The platform is intended to develop suitable curricula and pedagogic interventions to advance the training of postgraduate students in the rapidly developing cross-discipline of e-science.
The Department of Science and Technology (DST) made the announcement this week, saying it has awarded Wits with one of two projects as part of the department and its entity, the Council for Scientific and Industrial Research (CSIR), continued investment in growing the country’s cyberinfrastructure by furthering the implementation of the National Integrated Cyberinfrastructure System (NICIS).
According to a DST statement, the department will invest approximately R60 million over three years to establish the two projects: the national e-science teaching and training platform; and the regional data centre.
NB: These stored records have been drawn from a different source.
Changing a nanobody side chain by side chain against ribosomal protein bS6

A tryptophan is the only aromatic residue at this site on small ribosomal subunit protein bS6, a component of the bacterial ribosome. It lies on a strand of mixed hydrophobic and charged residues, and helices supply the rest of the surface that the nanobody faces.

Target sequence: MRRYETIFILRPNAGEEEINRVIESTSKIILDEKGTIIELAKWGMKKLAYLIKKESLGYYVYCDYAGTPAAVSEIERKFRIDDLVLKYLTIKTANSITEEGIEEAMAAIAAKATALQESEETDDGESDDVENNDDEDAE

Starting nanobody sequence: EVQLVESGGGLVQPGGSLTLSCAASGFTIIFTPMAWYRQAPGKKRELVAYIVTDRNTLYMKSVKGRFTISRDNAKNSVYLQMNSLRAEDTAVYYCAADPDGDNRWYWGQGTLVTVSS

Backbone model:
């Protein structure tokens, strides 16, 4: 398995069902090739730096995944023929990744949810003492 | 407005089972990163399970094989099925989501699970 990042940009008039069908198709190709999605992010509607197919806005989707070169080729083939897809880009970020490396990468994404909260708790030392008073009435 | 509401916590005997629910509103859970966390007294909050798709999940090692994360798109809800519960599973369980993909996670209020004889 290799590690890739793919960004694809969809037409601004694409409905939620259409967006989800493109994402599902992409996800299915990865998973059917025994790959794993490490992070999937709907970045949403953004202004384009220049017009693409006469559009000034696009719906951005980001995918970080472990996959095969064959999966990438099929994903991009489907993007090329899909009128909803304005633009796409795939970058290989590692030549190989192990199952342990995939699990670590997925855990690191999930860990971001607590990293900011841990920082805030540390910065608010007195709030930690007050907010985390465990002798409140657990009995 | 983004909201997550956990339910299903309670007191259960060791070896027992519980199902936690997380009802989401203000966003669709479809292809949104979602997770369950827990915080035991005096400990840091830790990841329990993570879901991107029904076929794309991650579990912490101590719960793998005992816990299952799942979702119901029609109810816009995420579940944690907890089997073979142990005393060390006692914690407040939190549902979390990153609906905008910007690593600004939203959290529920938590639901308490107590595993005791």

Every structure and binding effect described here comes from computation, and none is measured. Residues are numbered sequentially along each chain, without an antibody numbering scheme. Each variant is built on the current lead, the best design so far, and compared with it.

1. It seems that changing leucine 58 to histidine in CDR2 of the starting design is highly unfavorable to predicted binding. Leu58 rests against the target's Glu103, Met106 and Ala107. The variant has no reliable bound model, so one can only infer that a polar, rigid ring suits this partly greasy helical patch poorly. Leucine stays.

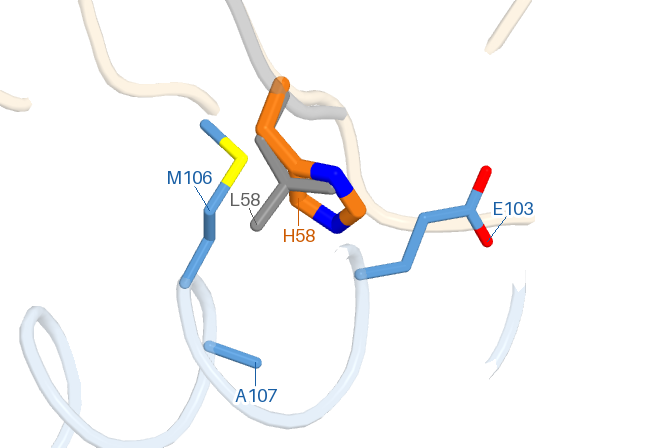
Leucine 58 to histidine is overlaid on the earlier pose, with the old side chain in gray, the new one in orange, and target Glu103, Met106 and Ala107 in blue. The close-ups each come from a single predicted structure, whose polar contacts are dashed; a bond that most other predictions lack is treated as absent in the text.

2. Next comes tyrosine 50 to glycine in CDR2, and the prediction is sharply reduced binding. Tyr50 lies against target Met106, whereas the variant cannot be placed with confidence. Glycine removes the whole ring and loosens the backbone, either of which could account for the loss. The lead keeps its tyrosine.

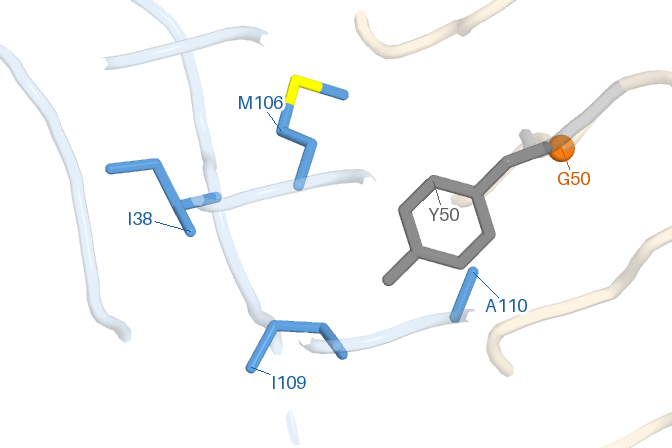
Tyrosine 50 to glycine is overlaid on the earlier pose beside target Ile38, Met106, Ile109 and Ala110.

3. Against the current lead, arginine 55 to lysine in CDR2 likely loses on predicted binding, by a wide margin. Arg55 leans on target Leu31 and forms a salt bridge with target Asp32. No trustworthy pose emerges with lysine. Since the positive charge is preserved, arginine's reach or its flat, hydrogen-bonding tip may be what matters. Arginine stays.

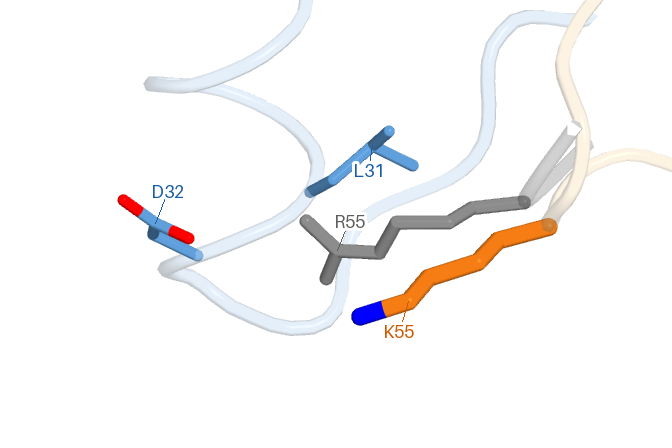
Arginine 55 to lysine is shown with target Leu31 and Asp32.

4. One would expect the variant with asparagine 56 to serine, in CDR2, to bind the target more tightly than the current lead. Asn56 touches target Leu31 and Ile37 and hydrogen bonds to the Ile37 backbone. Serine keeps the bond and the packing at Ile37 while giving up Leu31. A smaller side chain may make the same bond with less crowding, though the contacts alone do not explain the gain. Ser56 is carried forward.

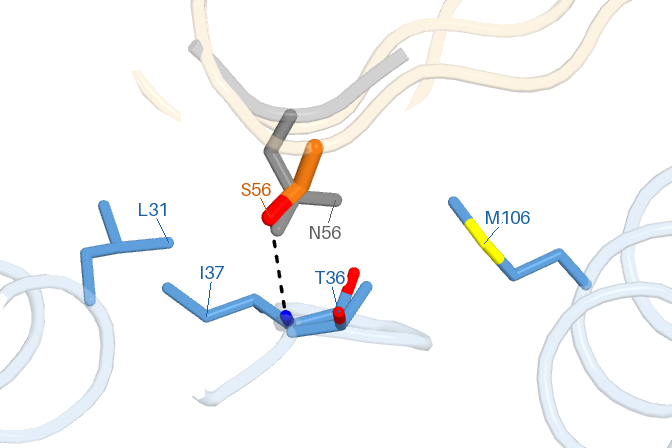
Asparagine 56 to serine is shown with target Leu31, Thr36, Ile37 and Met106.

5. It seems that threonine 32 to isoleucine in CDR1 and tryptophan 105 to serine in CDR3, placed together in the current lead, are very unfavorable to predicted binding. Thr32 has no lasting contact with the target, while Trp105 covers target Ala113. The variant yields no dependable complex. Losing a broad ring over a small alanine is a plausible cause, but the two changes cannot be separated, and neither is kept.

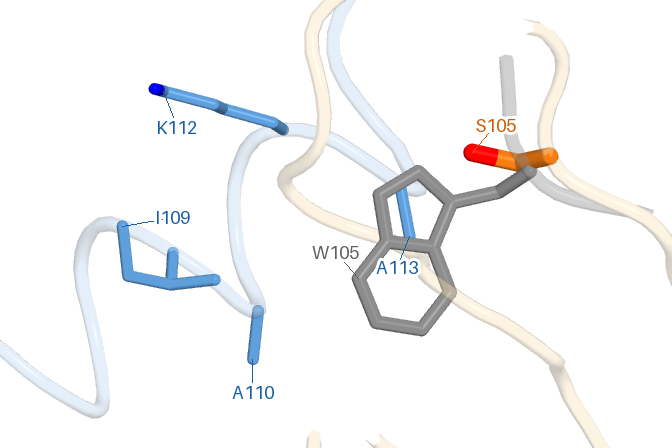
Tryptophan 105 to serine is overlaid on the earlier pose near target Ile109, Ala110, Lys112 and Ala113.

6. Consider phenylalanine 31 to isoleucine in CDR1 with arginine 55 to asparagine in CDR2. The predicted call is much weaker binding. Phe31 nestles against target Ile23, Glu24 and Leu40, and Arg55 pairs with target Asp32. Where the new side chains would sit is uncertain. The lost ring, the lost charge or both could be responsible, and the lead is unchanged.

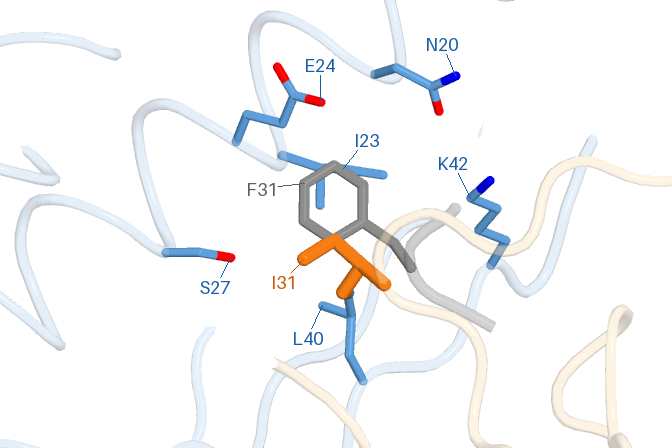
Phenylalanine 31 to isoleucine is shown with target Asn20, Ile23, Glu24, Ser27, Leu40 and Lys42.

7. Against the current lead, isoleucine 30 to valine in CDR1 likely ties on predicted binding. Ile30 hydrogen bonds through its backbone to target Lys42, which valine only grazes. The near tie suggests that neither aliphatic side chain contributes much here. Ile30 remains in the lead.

The other consortium, led by the University of Cape Town, involves the establishment of an initial regional data centre (or node) – others could follow – that will eventually form a national network, supporting a wide range of data-intensive scientific activities as part of NICIS.
The consortium includes the University of the Western Cape, the Cape Peninsula University of Technology, Stellenbosch University, the Square Kilometre Array (SKA) South Africa project, and the new Sol Plaatjie University in the Northern Cape, close to the location of the MeerKAT telescope and the site for the SKA.
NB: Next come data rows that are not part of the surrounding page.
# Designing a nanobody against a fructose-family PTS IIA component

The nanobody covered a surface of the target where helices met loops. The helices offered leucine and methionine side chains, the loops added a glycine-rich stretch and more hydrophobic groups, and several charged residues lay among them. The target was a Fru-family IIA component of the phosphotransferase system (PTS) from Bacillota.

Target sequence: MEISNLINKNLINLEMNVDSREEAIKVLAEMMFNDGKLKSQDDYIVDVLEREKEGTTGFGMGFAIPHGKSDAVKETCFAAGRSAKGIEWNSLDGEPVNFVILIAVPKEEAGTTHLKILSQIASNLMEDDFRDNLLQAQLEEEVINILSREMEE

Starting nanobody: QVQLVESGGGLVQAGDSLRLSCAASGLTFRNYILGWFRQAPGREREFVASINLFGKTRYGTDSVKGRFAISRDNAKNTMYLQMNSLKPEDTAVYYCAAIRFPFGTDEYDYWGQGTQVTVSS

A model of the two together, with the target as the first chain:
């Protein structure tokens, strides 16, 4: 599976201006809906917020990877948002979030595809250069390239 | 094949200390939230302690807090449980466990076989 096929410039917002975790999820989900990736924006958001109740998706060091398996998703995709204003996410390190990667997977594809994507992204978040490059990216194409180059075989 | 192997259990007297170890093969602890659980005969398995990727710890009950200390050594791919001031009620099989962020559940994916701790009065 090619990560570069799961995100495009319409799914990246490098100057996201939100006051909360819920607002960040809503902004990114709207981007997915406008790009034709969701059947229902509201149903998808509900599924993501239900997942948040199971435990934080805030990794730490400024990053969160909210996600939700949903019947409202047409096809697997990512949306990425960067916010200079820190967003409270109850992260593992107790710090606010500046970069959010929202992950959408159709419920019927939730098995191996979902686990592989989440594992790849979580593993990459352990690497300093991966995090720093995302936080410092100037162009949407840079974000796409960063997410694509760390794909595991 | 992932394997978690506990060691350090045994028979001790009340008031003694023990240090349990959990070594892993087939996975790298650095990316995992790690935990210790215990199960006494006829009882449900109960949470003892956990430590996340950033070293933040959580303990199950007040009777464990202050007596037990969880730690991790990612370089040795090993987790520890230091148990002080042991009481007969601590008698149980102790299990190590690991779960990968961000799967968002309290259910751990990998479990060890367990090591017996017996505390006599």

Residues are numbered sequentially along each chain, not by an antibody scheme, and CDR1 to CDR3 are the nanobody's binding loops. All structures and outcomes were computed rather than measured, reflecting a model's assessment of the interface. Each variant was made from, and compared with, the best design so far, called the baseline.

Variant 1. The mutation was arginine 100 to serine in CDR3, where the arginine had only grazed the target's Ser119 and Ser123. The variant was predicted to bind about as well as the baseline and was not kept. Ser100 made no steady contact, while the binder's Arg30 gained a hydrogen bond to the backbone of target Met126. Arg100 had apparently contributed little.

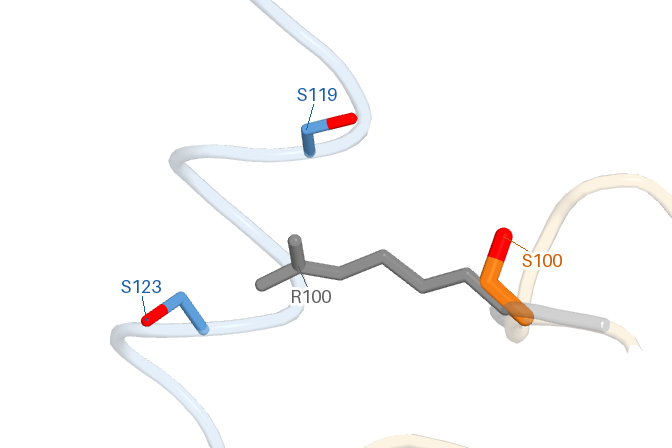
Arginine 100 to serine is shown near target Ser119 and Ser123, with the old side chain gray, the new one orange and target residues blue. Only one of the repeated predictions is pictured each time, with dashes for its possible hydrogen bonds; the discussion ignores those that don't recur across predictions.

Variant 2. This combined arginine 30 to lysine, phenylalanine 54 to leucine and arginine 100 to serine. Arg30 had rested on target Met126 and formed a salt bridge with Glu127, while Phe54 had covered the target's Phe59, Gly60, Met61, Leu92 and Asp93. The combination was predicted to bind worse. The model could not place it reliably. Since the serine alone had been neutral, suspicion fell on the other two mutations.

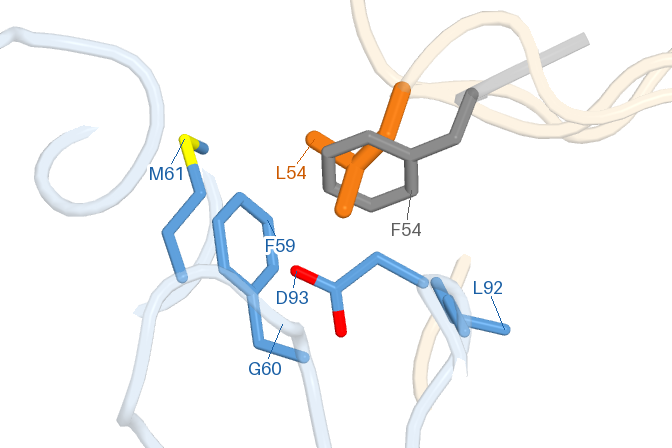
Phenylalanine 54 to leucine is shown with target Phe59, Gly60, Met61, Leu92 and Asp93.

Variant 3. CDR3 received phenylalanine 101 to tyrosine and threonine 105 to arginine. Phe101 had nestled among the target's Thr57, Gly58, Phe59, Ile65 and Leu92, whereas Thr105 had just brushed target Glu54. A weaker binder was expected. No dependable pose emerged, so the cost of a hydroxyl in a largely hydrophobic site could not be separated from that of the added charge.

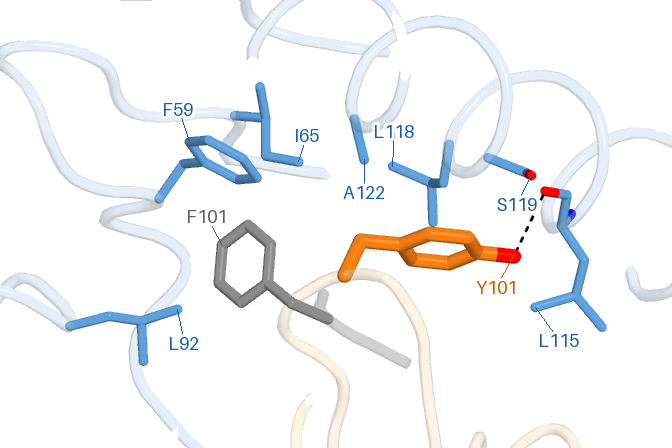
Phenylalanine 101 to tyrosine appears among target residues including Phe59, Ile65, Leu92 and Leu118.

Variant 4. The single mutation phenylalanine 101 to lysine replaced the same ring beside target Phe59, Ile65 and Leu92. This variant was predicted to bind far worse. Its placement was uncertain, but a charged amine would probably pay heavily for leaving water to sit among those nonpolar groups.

This consortium will establish and operate a data-centric high-performance computing facility for data intensive research focused primarily on the high priority research challenges of astronomy (with particular focus on the SKA project) and bioinformatics and related clinical research.
This Data Intensive Research Facility will be a platform for developing innovative approaches to research with big data that will enable South African researchers in astronomy and bioinformatics to compete with the best in the world,” says project lead Professor Russ Taylor, who is an SKA research chair at two of the consortium universities (UCT and UWC) and Director of the new Inter-University Institute for Data Intensive Astronomy.
This facility will serve as a tier 2 node (regional) of the greater cyberinfrastructure system which will include national infrastructure (tier 1), regional infrastructure (tier 2) and institutional infrastructure (tier 3). All three tiers are proposed to be integrated to develop national capacity for the management of big data in major scientific projects.
“The Western Cape Data Intensive Research Facility is the first regional data node in the national integrated cyberinfrastructure proposed by the Department of Science and Technology,” says Dr Dale Peters, interim director of UCT eResearch.
“The award will leverage the considerable investment made by UCT in data centre capacity and eResearch expertise towards the establishment of a regional consortium that will drive the transition of research practice and develop support services for data intensive research.”
The consortium will – in collaboration with South African academic, government and private sector and international collaborators and partners – undertake technical research and development programmes for:
* Development of precursor global SKA SA regional science and data centres;
* Development of a prototype African Data Intensive Research Cloud technologies;
* Portals and software platforms and tools for research and analytics on big data;
* Systems and solutions for research data management and open access; and
* Federation of the tier 2 facility with tier 3 infrastructures at collaborating institutions and with tier 1 national services and infrastructure within the Data Intensive Research Initiative of South Africa (DIRISA).
“The University of Cape Town is an international leader in the field of astronomy and bioinformatics. However, both fields are severely challenged by an onslaught of data from new sensor technologies,” says Professor Danie Visser, deputy vice-chancellor for Research and Internationalisation at UCT.
He adds: “During the course of this year, the MeerKAT telescope will begin to produce data sets that must be processed and mined for science. In bioinformatics, the growth of data from rapidly advancing gene-sequencing technologies drives a similar data problem. A data intensive research facility designed and operated by a team of researchers and eResearch specialists is essential to enable discovery in this new era of research.”
Currently, NICIS consists of the Centre for High Performance Computing, the South African National Research Network and the Data Intensive Research Initiative of South Africa (DIRISA). These are all managed by the CSIR Meraka Institute.